Just last week, Epic Games bucked Apple in a very public way. In fact, the gaming company flipped Apple’s iconic YEAR NAME commercial against them. Epic is tired of Apple charging a 30% premium for gamers to download the Fortnite app. To move against Apple Computer, especially in such a public way, took an unbelievable amount of confidence. But, with 350 million registered Fortnite players, Epic decided that trolling was an effective way to make its point.
There is no arguing that the creative folks behind games and gaming consoles are onto something. Games, as a consumable item for young people, aren’t cheap. Game consoles can go for several hundred dollars. Most teens and young adults prioritize having a phone over having a car. Why?
Thirty years ago, I went to get my driver’s license on the very first day I could. I drove an old beat-up Chevy with an AM radio, and I was happy about it. I wanted to be able to see my friends on my terms, whenever I wanted to. My peers worked on their cars and washed their cars and rode together places. Technology has made it easier to connect. It’s nothing to have a face-to-face conversation with anyone in the world - instantly.
This fall, universities are canceling classes due to COVID-19. It’s just too risky to have students living in dorms together, physically distanced by only a few feet. Parents are concerned that their children will lose the “college experience”. Maybe they already have.
If my child was college-aged, I certainly would want them to be independent, make new friends, experience things on their own terms. I would want her to discover how to tackle the world without her parents hovering over her shoulder, but I also have to acknowledge that COVID-19 is not the only factor that will differentiate her experience from mine. Her life and the way she interacts with her friends is already vastly separate from what I experienced in my teenage years.
What I know about gaming, which is admittedly very little, is that the whole point is to overcome some sort of challenge, incrementally. Most games build upon themselves, adding new characters or abilities as the player completes levels of play. Games like Minecraft allow players to create their own worlds, and in Fortnite, occasionally avatars celebrate their players’ victories with an odd - and now viral - dance.
What does this tell us about what compels people to be engaged with video games?
Access is easy. The beginning levels are conquered simply, helping players build confidence. Challenges become more and more difficult, but rewards - while intangible - are celebrated. There are prizes to work toward in addition to those that players don’t suspect. Games give players limited options; players feel some control over their outcome, deepening engagement.

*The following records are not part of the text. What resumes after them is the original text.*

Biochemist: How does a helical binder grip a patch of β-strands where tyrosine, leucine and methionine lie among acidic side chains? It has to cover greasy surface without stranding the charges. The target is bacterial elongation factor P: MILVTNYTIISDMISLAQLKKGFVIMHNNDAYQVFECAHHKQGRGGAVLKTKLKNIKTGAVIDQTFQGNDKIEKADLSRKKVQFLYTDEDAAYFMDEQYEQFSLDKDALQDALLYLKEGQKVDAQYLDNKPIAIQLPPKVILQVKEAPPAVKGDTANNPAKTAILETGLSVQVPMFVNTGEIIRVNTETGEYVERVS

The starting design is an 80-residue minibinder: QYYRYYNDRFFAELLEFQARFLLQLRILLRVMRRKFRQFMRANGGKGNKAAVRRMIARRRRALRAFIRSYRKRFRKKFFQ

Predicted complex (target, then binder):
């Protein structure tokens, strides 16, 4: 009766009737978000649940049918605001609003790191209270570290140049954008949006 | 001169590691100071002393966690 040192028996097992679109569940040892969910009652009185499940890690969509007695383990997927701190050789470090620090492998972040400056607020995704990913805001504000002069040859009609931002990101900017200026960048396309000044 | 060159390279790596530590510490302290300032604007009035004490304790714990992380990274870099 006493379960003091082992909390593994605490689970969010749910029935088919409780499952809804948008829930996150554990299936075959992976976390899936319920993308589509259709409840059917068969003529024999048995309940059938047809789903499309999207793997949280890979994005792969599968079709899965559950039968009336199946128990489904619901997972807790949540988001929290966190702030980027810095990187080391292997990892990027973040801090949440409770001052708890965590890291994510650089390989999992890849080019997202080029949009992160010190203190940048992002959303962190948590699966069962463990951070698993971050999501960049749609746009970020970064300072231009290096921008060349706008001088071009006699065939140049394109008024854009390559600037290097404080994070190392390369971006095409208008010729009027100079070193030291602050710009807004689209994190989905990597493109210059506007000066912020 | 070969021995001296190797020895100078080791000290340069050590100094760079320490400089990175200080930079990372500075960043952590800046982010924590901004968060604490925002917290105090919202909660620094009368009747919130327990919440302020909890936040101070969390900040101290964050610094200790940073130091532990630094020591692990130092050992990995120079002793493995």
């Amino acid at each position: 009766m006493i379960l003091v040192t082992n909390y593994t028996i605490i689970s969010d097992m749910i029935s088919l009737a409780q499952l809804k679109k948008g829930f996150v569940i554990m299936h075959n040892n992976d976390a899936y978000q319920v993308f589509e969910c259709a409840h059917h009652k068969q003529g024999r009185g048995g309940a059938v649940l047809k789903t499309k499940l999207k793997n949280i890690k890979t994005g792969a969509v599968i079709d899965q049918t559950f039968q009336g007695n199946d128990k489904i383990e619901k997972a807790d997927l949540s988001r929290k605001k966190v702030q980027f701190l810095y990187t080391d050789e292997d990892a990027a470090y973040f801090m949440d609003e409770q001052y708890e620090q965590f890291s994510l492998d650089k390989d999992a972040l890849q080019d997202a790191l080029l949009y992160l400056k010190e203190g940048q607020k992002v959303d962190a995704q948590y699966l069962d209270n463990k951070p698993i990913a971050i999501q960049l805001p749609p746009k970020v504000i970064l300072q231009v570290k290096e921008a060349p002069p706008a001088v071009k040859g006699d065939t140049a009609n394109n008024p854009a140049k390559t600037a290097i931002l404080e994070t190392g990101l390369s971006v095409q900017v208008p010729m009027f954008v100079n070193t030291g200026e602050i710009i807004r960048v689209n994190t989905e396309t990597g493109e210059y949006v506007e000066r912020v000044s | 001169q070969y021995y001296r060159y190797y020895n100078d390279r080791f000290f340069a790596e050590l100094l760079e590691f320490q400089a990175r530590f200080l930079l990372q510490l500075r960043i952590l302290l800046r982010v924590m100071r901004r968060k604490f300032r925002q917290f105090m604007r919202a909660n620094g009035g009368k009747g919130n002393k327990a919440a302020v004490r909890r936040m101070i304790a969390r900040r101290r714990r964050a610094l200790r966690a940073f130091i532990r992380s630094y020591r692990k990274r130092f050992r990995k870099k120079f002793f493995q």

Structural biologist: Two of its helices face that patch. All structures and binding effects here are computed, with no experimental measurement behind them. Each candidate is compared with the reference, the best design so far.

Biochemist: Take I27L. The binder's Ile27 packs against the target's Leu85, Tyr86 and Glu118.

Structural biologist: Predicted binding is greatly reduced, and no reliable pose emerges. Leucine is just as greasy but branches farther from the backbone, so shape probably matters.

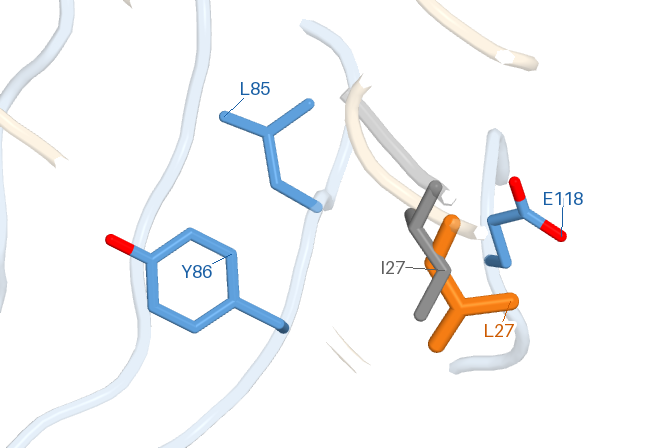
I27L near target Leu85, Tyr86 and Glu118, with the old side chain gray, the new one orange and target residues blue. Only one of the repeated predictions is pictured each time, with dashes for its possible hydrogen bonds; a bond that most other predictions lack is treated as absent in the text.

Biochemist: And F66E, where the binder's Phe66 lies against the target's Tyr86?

Today’s games add something that was missing in the days of Pac Man and the Super Mario Brothers: community. Where arcades once helped attract scores of children, kids are now connecting with other gamers virtually, talking to them online or via personal headsets during games. Those connections could be with kids down the block or halfway across the world.

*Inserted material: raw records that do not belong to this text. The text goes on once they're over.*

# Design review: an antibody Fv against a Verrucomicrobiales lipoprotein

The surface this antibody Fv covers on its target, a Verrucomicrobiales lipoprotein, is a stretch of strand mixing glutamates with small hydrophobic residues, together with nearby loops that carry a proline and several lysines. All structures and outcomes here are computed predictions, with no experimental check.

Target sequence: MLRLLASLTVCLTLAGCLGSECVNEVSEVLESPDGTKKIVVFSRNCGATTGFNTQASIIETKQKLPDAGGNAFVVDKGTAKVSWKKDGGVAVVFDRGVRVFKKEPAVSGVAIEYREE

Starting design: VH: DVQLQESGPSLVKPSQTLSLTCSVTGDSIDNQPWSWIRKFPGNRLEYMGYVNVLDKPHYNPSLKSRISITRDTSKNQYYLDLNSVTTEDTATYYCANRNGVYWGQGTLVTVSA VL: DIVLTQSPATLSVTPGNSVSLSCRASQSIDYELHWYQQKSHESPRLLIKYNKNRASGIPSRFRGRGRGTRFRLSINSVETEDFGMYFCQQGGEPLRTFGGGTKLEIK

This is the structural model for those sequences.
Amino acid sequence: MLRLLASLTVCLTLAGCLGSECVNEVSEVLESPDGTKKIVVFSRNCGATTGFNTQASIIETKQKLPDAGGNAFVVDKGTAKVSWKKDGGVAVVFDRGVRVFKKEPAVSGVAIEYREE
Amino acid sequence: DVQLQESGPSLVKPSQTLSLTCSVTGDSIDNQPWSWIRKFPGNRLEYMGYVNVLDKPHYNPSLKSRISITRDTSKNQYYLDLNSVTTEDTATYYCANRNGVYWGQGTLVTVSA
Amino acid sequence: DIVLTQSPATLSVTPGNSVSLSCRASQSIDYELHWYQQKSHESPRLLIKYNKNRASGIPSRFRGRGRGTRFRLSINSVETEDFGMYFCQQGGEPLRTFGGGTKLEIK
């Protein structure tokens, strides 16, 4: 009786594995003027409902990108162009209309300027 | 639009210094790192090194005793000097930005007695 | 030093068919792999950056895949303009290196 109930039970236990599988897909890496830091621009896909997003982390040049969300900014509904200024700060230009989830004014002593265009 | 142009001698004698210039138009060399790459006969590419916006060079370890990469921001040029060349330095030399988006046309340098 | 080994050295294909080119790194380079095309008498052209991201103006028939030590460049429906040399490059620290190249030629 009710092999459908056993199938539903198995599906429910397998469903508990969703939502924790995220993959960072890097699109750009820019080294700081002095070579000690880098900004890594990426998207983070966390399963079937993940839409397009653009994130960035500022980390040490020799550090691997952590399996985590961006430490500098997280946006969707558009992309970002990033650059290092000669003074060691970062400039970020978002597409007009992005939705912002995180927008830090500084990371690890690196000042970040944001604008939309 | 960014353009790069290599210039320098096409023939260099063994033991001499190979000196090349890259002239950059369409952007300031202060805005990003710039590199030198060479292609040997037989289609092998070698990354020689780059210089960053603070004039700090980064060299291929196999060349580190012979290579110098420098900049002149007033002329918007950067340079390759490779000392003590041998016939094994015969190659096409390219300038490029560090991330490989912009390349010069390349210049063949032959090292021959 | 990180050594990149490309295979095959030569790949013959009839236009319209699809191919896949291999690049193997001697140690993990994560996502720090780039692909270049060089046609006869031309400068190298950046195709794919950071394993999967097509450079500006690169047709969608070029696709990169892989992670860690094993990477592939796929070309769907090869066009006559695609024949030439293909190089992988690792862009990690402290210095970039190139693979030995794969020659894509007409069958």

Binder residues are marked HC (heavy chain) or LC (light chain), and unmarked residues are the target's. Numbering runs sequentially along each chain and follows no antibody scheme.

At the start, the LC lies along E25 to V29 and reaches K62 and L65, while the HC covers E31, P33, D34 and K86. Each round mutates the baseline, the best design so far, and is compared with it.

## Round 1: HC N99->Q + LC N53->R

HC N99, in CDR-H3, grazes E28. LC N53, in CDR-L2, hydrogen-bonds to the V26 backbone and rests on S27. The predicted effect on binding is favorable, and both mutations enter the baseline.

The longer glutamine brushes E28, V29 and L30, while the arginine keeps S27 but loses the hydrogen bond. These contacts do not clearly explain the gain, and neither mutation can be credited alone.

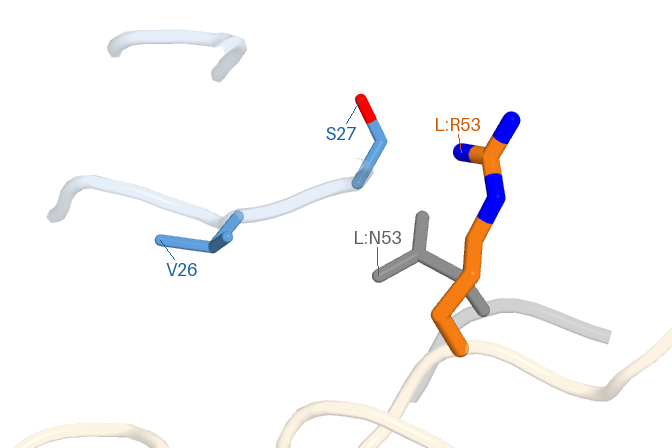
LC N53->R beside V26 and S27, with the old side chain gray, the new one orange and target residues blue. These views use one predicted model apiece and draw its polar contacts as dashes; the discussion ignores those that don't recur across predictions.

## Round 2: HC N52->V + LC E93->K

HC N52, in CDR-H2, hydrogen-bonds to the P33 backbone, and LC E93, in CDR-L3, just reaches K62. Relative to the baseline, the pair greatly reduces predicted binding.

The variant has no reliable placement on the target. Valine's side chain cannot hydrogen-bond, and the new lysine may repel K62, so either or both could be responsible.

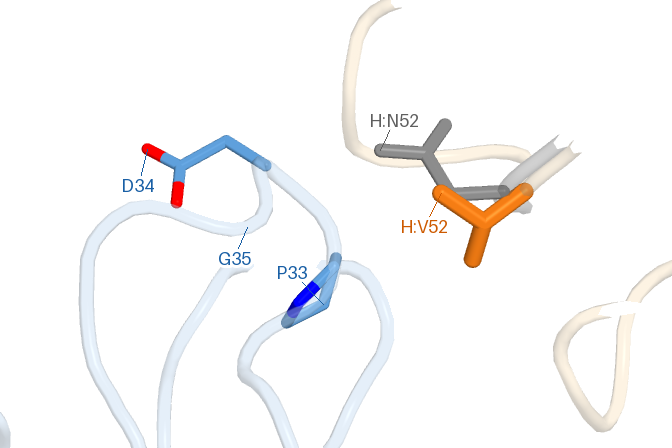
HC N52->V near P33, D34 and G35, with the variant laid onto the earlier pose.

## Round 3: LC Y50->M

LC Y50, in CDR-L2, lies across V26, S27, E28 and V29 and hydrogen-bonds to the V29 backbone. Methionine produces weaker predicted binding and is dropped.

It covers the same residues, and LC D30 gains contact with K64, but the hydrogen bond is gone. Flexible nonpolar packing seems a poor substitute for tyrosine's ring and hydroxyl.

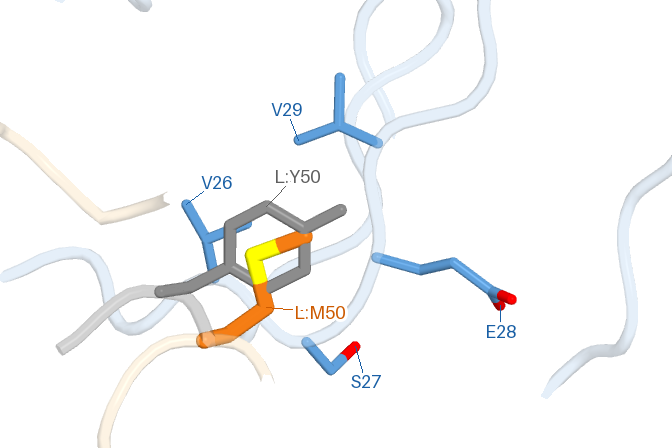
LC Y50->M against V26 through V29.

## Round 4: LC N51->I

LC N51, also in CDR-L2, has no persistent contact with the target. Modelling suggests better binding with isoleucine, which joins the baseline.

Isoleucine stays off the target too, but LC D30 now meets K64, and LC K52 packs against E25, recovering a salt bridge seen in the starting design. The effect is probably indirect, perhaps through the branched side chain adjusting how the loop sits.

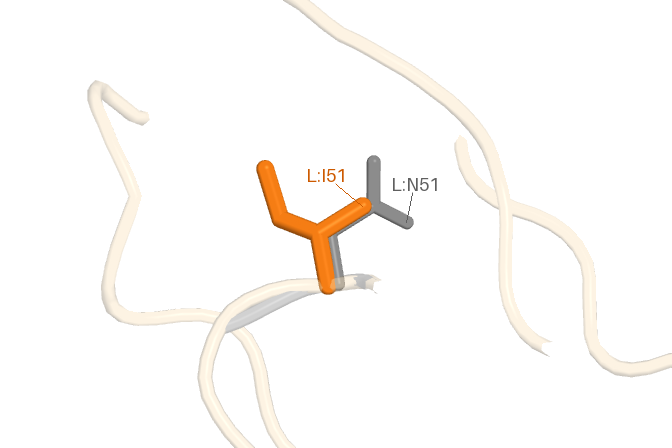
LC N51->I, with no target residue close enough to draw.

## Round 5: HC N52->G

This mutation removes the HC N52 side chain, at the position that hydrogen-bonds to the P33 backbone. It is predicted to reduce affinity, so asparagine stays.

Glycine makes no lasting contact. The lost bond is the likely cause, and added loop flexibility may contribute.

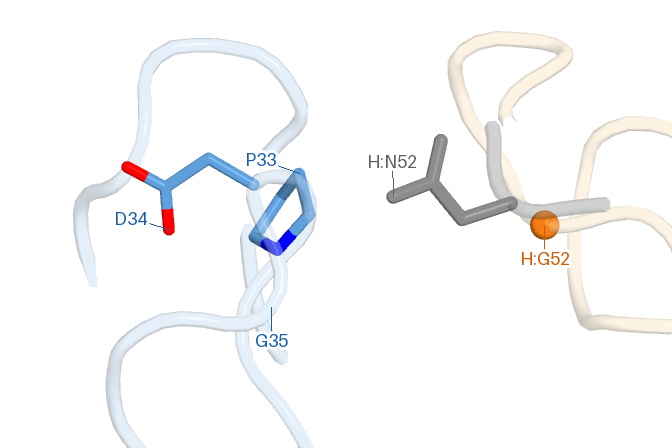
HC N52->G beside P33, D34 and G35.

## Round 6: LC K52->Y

If we focus on the positive side of that connection, it’s easy to understand why so many young people are dedicated gamers. Higher ed could learn something here.
Make enrolling easy
Give students little wins in the beginning of their experience at your college
Make goals achievable and celebrate them
Throw a surprise in here and there
Build affinity by building community and fostering events (online or otherwise) that are not necessarily academic
Find ways for students to connect with one another - especially while learning remotely
Personalize experiences as much as possible
It’s naive to think colleges will go back to “normal” anytime soon. The reality is, we will never come back to the place we were before COVID-19. What we can do, however, is notice how our students engage with each other in ways outside of our walls, and work to incorporate successful tactics into instruction.